Being in Uptown Kingston, we of course had to take the measurement of the state of gentrification it had reached. Uptown is still a palimpsest of old and new, with Stella's and Snapper McGee's being part of the old. (Snapper McGee's advertises $1 happy hour drafts!) There is also Kingston's distinct menagerie of weirdos, which, today, included an elderly homeless woman who looked to have been semi-effaced by the effects of both heroin and methamphetamines. But there are a number of stores that look like they belong in Soho, selling some random mix of things (such jewelry, pillows, and handbags) displayed sparingly.

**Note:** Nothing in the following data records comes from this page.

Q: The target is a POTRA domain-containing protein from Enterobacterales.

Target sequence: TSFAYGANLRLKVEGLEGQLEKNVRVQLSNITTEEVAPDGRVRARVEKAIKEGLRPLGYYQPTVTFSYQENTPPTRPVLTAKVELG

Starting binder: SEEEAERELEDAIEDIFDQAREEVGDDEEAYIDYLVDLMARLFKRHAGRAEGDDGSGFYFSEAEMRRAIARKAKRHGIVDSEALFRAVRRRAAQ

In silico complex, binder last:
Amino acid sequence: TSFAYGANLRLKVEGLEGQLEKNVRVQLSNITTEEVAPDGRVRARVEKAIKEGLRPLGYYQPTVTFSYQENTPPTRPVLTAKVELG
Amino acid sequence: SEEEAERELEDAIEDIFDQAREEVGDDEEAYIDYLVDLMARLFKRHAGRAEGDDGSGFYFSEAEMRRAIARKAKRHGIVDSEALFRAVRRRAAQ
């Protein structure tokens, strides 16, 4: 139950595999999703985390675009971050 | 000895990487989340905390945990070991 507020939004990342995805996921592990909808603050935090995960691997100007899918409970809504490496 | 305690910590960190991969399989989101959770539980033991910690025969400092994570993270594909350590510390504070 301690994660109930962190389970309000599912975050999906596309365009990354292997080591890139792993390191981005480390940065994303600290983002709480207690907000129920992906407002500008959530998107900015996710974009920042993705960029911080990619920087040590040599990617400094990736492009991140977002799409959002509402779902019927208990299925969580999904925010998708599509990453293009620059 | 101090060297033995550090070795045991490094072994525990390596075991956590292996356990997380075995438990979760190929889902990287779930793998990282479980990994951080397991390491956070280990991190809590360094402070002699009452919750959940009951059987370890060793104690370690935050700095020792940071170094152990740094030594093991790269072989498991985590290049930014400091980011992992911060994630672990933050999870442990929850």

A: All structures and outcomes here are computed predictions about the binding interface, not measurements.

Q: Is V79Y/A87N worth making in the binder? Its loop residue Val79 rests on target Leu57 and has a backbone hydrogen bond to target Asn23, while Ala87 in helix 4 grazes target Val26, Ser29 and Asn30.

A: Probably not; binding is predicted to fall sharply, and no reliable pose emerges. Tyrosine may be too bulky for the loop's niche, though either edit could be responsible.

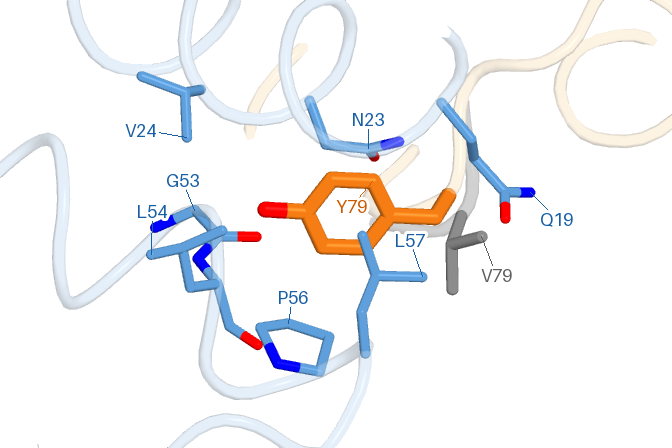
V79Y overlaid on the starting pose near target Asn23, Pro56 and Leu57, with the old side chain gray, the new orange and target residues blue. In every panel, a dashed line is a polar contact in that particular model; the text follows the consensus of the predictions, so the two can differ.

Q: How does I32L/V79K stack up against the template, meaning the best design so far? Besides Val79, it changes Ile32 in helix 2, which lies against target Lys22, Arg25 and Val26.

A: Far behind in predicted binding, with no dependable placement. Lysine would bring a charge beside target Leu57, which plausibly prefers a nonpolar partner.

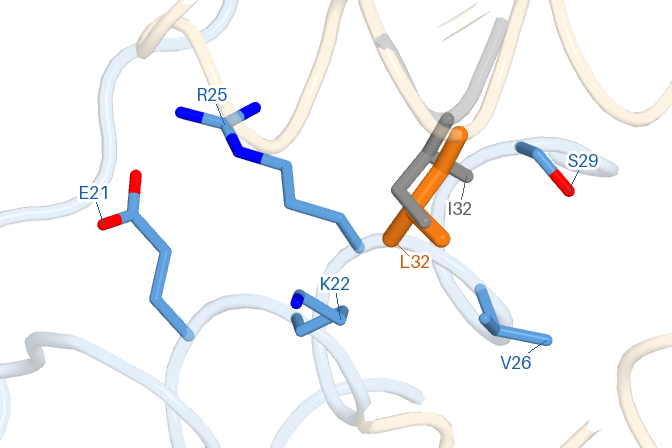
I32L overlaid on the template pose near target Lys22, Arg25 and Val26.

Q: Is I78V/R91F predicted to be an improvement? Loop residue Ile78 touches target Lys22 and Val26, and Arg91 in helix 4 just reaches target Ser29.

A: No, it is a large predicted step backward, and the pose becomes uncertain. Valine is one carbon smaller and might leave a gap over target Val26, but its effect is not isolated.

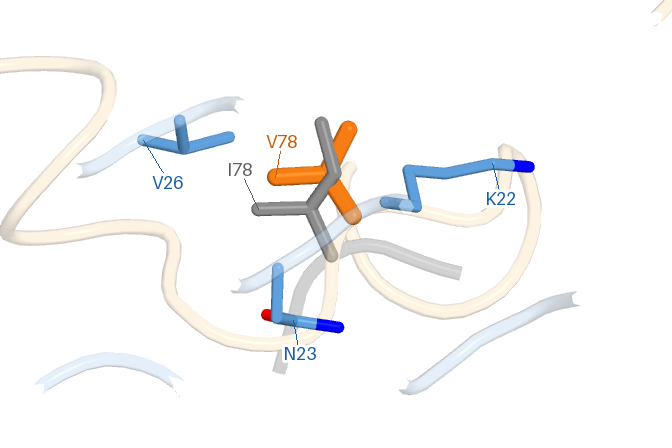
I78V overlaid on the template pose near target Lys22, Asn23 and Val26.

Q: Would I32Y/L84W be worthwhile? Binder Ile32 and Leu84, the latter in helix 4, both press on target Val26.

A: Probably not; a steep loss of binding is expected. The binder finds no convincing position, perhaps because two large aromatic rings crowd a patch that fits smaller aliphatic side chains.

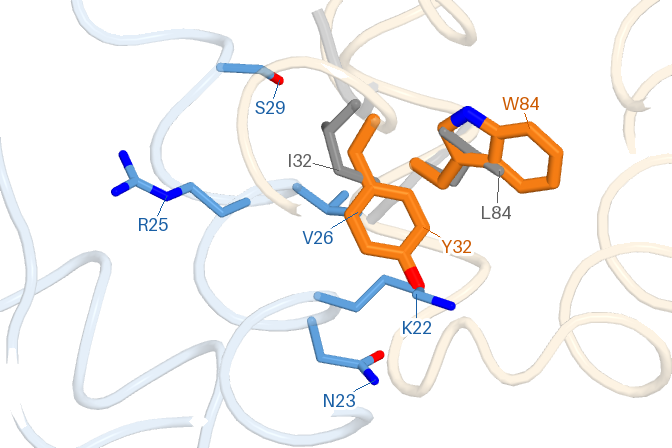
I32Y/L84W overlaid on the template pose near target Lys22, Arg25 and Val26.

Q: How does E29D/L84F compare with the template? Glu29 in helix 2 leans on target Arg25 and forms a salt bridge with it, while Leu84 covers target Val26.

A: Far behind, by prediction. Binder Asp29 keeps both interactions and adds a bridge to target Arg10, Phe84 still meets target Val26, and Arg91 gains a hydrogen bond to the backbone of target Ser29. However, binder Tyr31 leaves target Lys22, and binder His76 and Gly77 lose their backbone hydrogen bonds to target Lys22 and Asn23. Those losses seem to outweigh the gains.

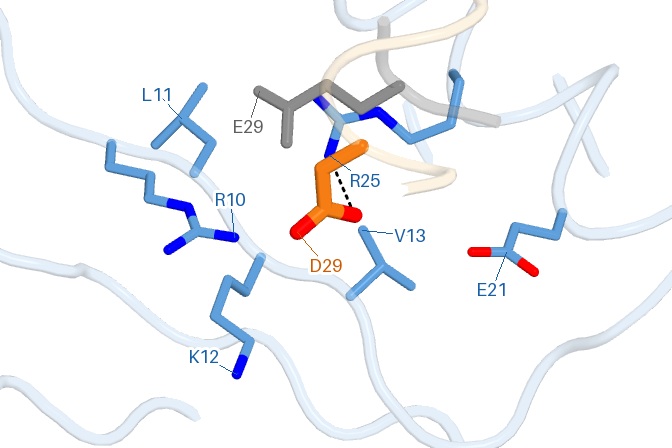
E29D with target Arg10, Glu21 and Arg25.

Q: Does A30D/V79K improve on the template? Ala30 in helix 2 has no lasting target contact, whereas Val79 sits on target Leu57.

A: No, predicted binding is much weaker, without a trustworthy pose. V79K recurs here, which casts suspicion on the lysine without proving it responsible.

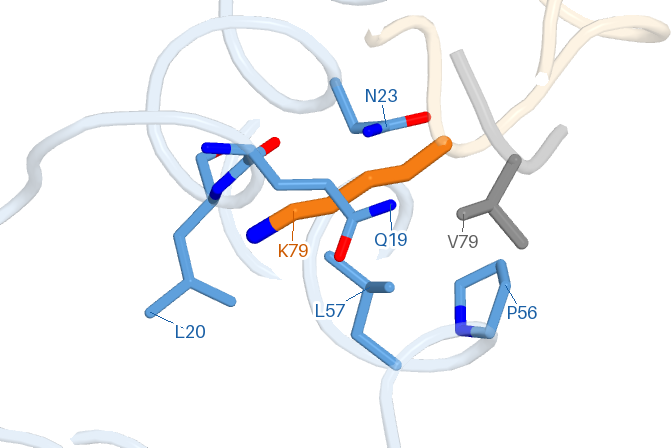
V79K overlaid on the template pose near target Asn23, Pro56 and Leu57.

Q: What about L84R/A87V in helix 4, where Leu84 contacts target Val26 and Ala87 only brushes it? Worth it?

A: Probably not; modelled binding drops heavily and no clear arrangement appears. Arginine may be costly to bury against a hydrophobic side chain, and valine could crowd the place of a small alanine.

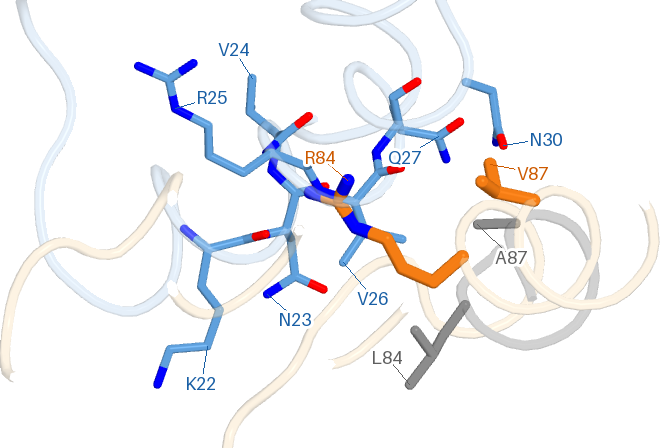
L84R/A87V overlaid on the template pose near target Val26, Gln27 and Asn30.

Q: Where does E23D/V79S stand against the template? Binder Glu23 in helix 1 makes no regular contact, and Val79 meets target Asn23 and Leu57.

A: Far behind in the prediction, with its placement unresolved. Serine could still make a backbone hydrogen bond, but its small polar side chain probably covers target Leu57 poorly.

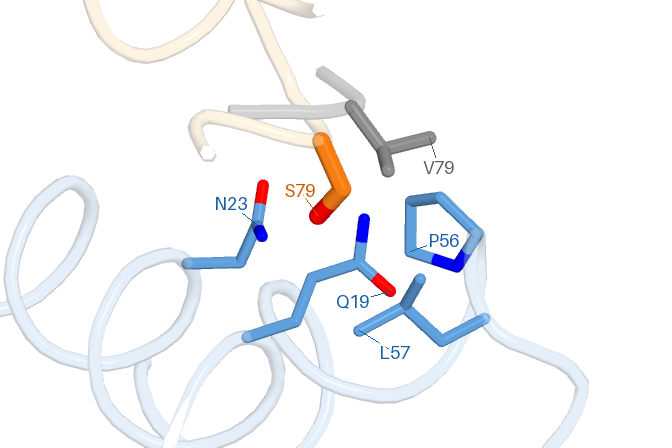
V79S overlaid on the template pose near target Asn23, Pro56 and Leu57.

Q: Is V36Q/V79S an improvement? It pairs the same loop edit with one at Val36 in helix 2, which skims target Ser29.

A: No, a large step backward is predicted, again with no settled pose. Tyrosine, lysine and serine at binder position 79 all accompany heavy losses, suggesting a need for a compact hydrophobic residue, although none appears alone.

It was hard to imagine such stores making money anywhere; I thought maybe they were real estate investments populated with tax write-offs. Gretchen stood in the entranceway of one such store loudly giving her opinion: "No! Hell, no! What is this shit?"
On the drive home, something reminded Gretchen of the song "Mustang Sally," which then reminded her of the movie The Commitments, a warmly-gritty movie from the early 1990s set in Dublin, Ireland. While waiting for that to download, we watched an epsidoe of Shark Tank, the one where, to Gretchen's delight, Mark Cuban invested in vegan dog food. I'd started drinking more marijuana tea, so I only made it through eighteen minutes of The Commitments before heading off to bed.


Charles and Gretchen's feet out on the east deck for Saturday morning coffee.


A hummingbird in the jewelweed near the house's front door.